Sadly, Douglas Adams died in 2001. However, his passion and advocacy inspired many, including his friend Stephen Fry. In 2009, the BBC aired a six part documentary series, in which Fry and Mark Carwardine retraced their journey, checking in to see how each species had fared over the decades. 

By now, you're perhaps wondering if I'm ever going mention the fine students of Summers-Knoll, and what any of this has to do with them. I am, indeed! 

We read the first chapter of Last Chance to See in class, which is a fun and useful primer for evolutionary biology, plate tectonics, ecology, conservation, and more. It's titled "Twig Technology," and I essentially want to quote the entire thing. Instead, here are three paragraphs that I have found delightfully concise and informative. 


Like virtually everything that lives on Madagascar, [the aye aye] does not exist anywhere else on earth. Its origins date back to a period in earth's history when Madagascar was still part of mainland Africa (which itself had been part of the gigantic supercontinent of Gondwanaland), at which time the ancestors of the Madagascan lemurs were the dominant primate in all the world. When Madagascar sheered off into the Indian Ocean it became entirely isolated from all the evolutionary changes that took place in the rest of the world. It is a life raft from a different time. It is now almost like a tiny, fragile, separate planet.  
The major evolutionary change which passed Madagascar by was the arrival of the monkeys. These were descended from the same ancestors as the lemurs, but they had bigger brains, and were aggressive competitors for the same habitat. Where the lemurs had been content to hang around in trees having a good time, the monkeys were ambitious, and interested in all sorts of things, especially twigs, with which they found they could do all kinds of things that they couldn't do by themselves - digging for things, probing things, hitting things. The monkeys took over the world and the lemur branch of the primate family died out everywhere - other than Madagascar, which for millions of years the monkeys never reached. 
Then fifteen hundred years ago, the monkeys finally arrived, or at least, the monkey's descendants - us. Thanks to astounding advances in twig technology we arrived in canoes, then boats and finally aeroplanes, and once again started to compete for use of the same habitat, only this time with fire and machetes and domesticated animals, with asphalt and concrete. The lemurs are once again fighting for survival. 

In just these three paragraphs, we found at least five different concepts to unpack and discuss. Later, after reading the entire chapter, we watched the episode of the 2009 BBC series that followed up their visit. 

If you're interested, you can view it here: 





While planning the book, Douglas Adams was able to tell Mark Carwardine where on the planet that he would like to visit, and Carwardine was easily able to find species there that were endangered and in dire need of publicity and help. Taking this as inspiration, we took stock of our own corner of the globe. 

Each student read though this list of threatened or endangered species in the state of Michigan.
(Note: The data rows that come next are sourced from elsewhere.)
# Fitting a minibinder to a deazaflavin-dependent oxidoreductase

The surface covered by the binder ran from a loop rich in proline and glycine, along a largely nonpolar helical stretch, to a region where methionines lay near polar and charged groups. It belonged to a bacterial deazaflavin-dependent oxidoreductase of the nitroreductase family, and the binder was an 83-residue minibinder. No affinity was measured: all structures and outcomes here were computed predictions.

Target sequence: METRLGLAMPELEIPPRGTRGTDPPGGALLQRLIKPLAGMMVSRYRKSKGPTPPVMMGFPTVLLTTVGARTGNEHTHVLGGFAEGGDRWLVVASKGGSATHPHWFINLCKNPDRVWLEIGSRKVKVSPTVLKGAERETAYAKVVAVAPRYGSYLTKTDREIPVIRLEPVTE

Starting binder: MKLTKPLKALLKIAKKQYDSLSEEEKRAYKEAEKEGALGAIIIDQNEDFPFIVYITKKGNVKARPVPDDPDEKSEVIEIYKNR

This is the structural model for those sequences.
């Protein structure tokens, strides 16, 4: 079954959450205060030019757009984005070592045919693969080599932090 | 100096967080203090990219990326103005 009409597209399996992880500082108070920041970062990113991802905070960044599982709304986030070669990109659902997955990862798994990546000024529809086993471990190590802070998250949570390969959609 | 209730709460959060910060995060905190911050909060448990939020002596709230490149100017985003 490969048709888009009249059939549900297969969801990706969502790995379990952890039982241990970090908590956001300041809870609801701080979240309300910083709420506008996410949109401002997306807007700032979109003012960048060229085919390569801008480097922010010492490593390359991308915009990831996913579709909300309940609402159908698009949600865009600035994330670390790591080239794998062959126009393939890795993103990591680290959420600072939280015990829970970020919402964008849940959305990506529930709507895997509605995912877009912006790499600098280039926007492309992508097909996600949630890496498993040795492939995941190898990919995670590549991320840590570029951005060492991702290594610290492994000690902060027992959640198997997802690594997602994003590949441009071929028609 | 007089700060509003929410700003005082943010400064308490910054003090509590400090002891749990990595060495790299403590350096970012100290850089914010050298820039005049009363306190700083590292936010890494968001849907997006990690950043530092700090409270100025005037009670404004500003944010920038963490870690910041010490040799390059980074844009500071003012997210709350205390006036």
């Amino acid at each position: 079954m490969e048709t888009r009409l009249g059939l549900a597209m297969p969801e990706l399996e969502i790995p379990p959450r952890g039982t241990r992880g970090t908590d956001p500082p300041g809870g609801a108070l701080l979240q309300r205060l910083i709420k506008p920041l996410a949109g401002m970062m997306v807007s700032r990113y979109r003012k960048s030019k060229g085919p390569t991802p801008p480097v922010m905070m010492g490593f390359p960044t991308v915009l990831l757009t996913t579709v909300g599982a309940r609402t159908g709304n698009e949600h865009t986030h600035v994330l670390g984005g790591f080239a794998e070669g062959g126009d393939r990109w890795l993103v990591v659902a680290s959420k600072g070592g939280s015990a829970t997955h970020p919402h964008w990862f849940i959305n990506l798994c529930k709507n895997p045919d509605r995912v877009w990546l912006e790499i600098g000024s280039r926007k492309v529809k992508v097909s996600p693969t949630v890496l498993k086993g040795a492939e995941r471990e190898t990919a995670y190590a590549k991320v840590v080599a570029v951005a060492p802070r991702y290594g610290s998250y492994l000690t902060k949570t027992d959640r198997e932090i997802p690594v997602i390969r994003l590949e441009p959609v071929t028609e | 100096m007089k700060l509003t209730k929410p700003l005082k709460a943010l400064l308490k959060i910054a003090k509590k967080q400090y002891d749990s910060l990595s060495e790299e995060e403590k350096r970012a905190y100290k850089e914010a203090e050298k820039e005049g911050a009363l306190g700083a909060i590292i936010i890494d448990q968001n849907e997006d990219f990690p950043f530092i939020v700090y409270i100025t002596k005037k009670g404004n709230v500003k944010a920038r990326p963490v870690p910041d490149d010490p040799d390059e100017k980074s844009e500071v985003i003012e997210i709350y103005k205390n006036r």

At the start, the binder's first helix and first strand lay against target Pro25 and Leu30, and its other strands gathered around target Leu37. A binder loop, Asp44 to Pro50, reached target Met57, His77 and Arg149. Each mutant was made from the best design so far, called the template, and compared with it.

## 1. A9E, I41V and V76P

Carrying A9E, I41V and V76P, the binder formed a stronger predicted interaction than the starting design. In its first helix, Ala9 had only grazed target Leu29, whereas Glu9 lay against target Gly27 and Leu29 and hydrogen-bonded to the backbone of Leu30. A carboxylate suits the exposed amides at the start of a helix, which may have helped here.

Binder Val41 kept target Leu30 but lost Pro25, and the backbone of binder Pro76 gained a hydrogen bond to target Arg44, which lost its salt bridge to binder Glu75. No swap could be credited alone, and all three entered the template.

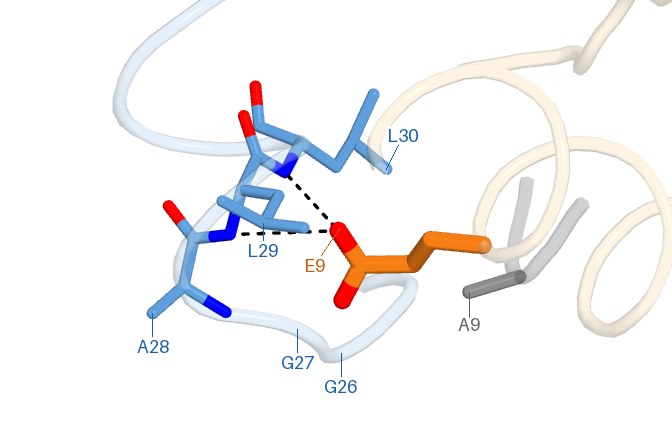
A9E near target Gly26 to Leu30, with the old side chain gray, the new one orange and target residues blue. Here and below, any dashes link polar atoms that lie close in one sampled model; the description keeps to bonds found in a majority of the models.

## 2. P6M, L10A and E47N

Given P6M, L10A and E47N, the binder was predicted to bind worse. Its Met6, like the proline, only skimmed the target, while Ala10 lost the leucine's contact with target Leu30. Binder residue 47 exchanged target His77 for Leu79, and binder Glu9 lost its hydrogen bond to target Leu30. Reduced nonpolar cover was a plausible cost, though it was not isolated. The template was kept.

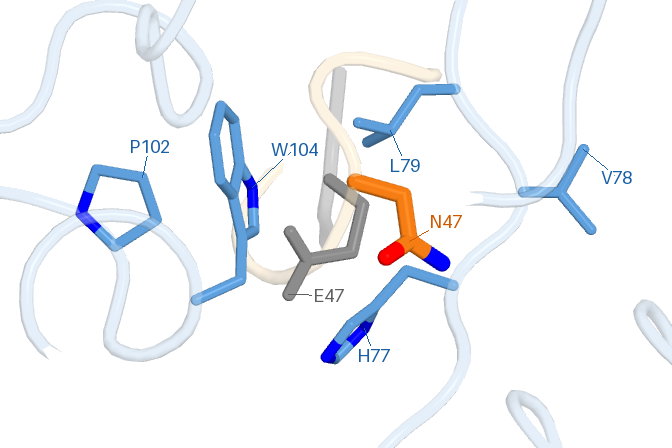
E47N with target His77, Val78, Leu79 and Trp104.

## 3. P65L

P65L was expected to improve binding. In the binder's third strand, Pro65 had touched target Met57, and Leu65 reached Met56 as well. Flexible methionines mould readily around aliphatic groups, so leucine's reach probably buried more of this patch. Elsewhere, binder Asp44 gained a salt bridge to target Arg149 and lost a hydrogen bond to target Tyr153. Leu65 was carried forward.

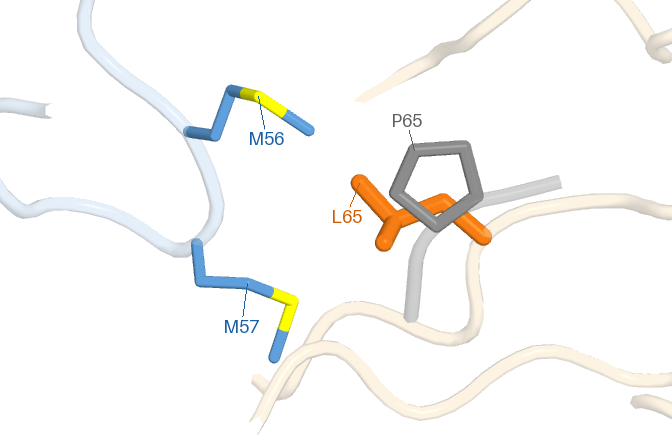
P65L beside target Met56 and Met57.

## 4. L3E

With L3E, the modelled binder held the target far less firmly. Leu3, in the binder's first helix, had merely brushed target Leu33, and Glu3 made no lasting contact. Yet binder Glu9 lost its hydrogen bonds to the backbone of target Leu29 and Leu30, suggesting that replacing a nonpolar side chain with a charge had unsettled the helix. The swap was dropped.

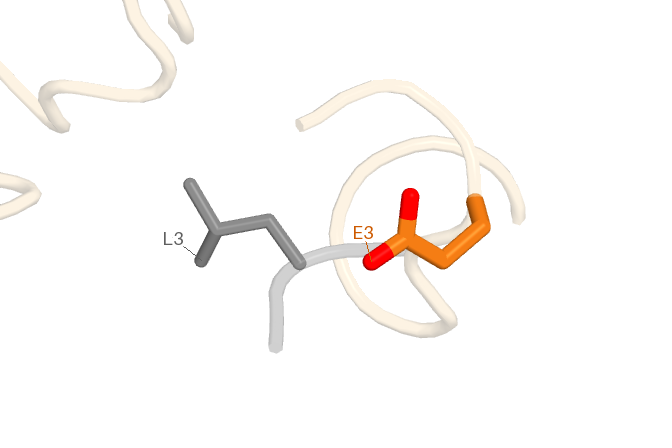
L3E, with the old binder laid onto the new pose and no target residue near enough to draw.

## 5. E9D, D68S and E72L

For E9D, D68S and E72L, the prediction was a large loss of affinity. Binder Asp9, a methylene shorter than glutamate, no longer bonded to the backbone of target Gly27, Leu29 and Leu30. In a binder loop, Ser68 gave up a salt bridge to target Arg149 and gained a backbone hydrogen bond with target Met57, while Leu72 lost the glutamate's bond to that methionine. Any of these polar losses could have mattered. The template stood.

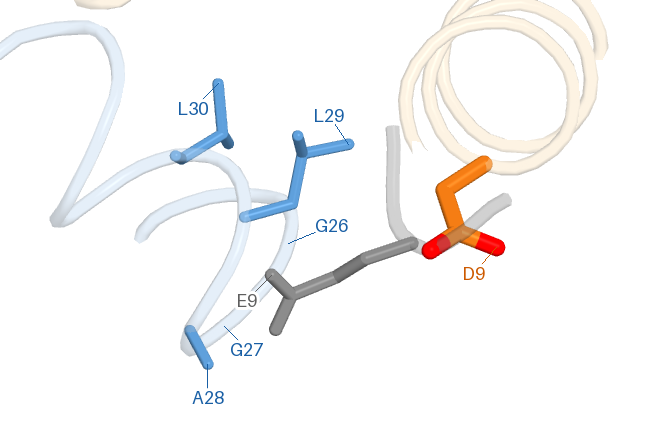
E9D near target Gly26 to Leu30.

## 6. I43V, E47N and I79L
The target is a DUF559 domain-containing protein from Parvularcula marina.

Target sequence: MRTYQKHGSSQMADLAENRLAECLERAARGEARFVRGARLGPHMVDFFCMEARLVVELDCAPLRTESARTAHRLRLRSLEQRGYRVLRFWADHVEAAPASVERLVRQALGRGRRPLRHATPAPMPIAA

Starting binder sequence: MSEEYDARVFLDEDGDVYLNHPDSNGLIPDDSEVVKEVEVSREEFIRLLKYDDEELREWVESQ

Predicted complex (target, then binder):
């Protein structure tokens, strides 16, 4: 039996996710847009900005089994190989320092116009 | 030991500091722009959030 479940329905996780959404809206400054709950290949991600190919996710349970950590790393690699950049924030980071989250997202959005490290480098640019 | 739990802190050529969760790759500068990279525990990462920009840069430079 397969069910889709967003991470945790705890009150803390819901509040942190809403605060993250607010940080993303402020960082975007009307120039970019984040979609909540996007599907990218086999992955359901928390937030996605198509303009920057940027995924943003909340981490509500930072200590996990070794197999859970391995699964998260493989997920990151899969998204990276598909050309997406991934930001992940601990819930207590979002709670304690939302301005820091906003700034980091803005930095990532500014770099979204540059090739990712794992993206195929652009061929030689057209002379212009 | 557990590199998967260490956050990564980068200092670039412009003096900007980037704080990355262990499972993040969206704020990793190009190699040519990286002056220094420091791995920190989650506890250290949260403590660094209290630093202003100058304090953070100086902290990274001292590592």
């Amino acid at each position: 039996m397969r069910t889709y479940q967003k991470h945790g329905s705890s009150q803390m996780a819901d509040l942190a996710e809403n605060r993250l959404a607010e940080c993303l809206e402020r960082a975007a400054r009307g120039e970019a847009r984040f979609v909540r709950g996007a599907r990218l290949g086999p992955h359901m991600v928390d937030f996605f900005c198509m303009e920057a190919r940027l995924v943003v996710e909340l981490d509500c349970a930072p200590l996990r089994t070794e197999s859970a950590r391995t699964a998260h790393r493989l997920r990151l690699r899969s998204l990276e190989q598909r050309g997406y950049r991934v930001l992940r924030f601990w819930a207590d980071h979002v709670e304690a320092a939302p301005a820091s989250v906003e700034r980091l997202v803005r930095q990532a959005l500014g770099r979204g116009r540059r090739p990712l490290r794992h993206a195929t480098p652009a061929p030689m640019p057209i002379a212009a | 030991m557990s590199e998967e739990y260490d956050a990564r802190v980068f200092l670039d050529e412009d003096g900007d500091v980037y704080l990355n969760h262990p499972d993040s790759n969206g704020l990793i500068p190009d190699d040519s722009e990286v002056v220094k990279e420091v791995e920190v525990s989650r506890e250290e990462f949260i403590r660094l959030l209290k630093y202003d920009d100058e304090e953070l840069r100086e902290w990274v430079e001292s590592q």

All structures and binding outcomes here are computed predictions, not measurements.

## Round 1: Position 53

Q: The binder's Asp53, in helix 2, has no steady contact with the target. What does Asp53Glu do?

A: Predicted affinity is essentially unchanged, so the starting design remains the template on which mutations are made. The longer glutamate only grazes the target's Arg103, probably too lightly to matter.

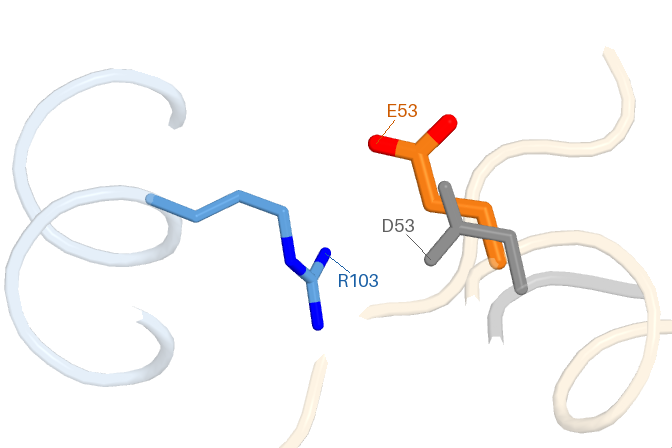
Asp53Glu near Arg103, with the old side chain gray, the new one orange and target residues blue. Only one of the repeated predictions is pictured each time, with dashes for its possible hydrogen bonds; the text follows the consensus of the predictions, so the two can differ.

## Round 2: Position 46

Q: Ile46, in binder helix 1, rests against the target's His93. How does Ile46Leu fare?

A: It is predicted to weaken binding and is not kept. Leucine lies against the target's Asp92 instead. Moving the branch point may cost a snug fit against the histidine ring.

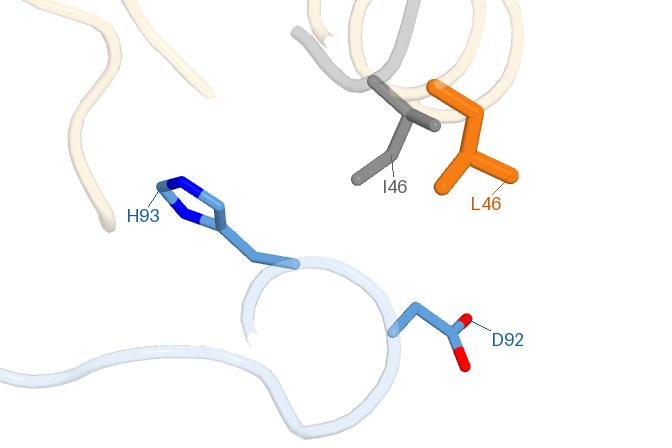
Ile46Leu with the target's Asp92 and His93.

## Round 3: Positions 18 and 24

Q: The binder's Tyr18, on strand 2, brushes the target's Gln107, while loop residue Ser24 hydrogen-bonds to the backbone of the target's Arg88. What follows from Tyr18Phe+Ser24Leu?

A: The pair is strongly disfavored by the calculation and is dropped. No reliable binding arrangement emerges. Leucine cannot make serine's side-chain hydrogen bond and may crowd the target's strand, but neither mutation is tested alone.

Then, they selected one to learn about its situation. What is it? Why is it endangered? What is being done about it? 

Having done research on their particular organism, each student is preparing a short (5-10 minute) presentation on what they learned. Some students gave their presentations to the assembled 5/6 classes over the week. The remaining presentations are forthcoming. 


Kaz discusses the Copperbelly water snake

Henry teaches us about the Eastern Massasauga rattlesnake

Oliver presenting on the Piping Plover

Niko tells us about the Northern Long-Eared Bat

After sharing what we've learned about this sampling of endangered species, we'll look toward what active steps we can take to preserve these (and many other) species in our own communities. 

The highly-specialized hand of the aye-aye.